What is required: Your whole answer should be the number of lines in the material below that include the word "modelled".

Segment Start: Exercise materials

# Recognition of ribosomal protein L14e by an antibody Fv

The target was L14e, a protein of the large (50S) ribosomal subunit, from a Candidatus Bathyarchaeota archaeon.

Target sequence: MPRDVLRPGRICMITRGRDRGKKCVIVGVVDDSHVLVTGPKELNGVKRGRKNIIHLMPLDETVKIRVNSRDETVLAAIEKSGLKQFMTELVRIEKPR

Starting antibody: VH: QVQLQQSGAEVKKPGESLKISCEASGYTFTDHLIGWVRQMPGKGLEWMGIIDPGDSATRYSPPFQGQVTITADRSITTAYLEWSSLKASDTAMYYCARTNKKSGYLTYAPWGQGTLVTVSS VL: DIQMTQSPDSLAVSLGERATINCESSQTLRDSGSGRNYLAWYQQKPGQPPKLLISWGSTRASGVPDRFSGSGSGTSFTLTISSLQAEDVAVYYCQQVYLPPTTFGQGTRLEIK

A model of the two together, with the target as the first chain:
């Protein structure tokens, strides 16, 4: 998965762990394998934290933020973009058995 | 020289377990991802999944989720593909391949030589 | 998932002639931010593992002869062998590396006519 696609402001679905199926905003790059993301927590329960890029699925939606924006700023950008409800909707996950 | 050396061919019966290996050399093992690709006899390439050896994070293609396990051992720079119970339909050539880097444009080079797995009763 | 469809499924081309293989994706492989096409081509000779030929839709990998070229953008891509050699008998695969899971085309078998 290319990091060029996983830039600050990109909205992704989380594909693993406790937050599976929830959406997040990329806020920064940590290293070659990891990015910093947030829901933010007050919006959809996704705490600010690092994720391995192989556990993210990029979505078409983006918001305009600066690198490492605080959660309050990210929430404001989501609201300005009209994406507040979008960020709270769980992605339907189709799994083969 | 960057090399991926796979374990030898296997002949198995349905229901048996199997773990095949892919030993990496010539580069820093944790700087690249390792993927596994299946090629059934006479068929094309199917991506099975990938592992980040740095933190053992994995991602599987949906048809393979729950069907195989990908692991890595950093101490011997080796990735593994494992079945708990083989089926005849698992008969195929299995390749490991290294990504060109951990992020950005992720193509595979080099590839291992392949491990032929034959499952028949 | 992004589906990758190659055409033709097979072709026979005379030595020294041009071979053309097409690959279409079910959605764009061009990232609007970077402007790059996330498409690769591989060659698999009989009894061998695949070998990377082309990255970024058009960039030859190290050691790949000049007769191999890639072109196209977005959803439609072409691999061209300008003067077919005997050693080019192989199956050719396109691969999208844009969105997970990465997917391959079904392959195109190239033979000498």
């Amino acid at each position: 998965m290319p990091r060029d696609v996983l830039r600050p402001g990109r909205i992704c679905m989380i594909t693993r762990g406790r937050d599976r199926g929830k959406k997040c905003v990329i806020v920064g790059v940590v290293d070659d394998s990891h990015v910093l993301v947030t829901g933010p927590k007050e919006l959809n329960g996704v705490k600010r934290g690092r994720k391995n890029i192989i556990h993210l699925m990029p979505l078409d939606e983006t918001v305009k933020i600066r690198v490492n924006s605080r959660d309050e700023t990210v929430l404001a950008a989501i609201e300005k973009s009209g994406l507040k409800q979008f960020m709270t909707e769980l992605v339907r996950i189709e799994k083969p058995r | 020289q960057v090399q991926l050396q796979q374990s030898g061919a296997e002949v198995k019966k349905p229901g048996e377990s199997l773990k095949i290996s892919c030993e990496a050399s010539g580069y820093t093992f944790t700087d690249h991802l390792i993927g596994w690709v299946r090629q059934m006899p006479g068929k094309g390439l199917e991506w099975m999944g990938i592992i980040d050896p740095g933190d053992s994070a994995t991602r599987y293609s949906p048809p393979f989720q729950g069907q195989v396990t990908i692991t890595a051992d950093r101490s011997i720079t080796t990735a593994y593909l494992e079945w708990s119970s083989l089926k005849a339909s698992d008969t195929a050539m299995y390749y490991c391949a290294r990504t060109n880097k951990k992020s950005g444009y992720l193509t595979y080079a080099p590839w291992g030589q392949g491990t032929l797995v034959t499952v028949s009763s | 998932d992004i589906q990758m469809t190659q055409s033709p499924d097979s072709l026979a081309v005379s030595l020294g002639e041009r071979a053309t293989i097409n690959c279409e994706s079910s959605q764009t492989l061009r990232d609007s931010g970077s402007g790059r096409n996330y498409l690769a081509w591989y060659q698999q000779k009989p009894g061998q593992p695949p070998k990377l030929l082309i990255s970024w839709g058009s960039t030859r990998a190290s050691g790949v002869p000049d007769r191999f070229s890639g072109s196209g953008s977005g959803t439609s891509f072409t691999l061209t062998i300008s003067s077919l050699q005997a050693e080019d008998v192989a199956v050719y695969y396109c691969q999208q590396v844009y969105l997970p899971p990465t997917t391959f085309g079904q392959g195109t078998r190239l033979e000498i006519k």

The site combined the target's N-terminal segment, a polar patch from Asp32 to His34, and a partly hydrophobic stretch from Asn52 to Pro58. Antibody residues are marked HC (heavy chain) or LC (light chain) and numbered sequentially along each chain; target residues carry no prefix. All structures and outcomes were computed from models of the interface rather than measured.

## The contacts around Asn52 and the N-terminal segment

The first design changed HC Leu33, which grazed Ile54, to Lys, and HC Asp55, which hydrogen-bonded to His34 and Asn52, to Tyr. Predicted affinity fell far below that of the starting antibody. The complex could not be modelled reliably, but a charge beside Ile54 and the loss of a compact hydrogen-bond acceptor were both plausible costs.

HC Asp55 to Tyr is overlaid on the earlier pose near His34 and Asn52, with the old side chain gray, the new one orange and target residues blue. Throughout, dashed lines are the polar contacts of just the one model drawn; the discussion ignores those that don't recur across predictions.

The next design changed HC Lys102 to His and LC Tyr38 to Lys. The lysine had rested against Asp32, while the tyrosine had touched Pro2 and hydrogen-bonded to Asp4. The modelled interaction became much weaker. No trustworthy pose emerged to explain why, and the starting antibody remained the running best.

Segment End: Exercise materials

Task response: 2